On top of that the government has instructed local authorities to increase their building targets by twenty per cent. So when the Wiltshire plan comes back for final consultation in a few months’ time, the number of houses to be built in the Marlborough area may have gone up not down.
A very experienced local planning expert has become involved in the national debate over these policies. Graham Warren who lives near Marlborough, was a partner in the Swindon-based planning consultancy Chapman Warren which had offices around the country. He is now a freelance consultant.
Graham Warren wrote to The Times to calm anxieties that the government’s plans would lead to a development free-for-all. He believes that the localism legislation will give new power to local communities to decide how much development they do and don’t want in their area.
And he points out that the government’s new planning framework is a policy not a law, so existing planning laws still hold good.
There is no doubt that the planning system is creaking and needs reform.
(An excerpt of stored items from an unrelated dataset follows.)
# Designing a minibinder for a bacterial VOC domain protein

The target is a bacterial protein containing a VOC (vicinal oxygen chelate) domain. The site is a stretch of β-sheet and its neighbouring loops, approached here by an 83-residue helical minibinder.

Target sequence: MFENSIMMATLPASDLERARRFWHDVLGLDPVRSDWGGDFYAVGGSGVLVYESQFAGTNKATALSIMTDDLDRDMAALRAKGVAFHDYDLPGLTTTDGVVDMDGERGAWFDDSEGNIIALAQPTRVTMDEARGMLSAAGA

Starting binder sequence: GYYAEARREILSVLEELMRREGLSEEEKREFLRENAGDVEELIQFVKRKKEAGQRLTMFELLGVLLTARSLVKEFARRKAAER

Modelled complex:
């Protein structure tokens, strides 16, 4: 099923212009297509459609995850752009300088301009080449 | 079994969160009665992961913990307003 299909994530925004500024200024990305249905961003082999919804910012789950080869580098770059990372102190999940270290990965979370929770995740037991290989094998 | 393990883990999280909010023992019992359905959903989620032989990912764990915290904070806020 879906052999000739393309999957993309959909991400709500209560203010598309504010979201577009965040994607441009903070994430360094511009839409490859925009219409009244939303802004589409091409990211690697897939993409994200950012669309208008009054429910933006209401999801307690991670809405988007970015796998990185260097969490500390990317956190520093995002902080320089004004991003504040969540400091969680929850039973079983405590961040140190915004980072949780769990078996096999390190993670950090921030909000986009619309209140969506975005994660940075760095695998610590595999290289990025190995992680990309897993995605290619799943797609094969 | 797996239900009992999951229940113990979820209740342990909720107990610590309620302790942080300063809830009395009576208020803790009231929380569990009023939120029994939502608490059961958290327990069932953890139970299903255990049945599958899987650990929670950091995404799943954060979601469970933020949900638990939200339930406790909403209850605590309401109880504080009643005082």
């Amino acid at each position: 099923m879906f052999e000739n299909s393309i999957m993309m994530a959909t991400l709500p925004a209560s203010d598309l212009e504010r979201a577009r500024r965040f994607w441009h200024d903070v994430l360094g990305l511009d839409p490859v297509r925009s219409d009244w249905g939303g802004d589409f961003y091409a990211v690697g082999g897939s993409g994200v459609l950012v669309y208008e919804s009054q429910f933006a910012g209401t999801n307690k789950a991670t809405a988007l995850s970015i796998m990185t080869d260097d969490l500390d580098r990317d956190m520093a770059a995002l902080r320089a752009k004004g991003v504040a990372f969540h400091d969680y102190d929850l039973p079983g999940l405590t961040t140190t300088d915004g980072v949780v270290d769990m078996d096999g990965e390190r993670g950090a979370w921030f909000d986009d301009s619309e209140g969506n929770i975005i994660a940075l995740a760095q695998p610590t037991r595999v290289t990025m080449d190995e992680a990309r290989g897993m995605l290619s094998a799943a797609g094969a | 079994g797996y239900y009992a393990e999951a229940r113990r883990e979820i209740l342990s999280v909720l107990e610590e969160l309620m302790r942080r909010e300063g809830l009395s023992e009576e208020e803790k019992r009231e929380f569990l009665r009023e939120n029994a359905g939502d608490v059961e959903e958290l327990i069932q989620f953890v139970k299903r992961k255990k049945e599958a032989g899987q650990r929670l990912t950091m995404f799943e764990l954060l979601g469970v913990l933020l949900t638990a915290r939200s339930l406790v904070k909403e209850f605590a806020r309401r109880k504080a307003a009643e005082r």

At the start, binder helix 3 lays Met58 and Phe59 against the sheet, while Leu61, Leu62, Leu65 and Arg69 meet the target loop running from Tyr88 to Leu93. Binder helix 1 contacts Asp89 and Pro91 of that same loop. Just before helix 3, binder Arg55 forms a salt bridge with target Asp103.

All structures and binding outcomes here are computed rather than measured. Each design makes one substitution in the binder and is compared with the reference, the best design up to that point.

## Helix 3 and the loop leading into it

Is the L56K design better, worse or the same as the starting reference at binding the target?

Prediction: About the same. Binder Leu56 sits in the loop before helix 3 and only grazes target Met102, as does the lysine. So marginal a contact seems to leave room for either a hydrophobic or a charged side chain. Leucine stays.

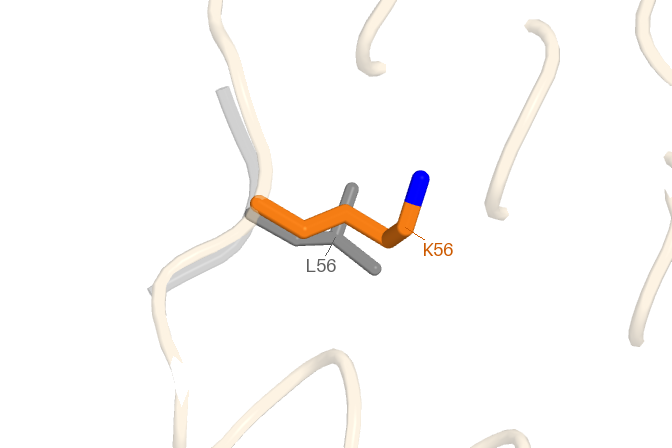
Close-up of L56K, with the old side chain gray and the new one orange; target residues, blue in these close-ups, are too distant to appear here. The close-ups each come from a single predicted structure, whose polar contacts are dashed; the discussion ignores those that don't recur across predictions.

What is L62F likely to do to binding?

As Mr Warren pointed out to Marlborough News Online, the costs of obtaining planning permission can be excessive – up half a million pounds for a major development of 2,000 houses.
And council departments, already struggling with the load of planning applications, are now faced with staff cuts and the employment of cheaper, less qualified people.
Right now, Graham Warren says, there is inertia in the building industry, what he calls an ‘interregnum’ while the government’s new planning system squares up to localism: “The schism between localism and the planning system - whatever that’s going to be - is a huge unknown.”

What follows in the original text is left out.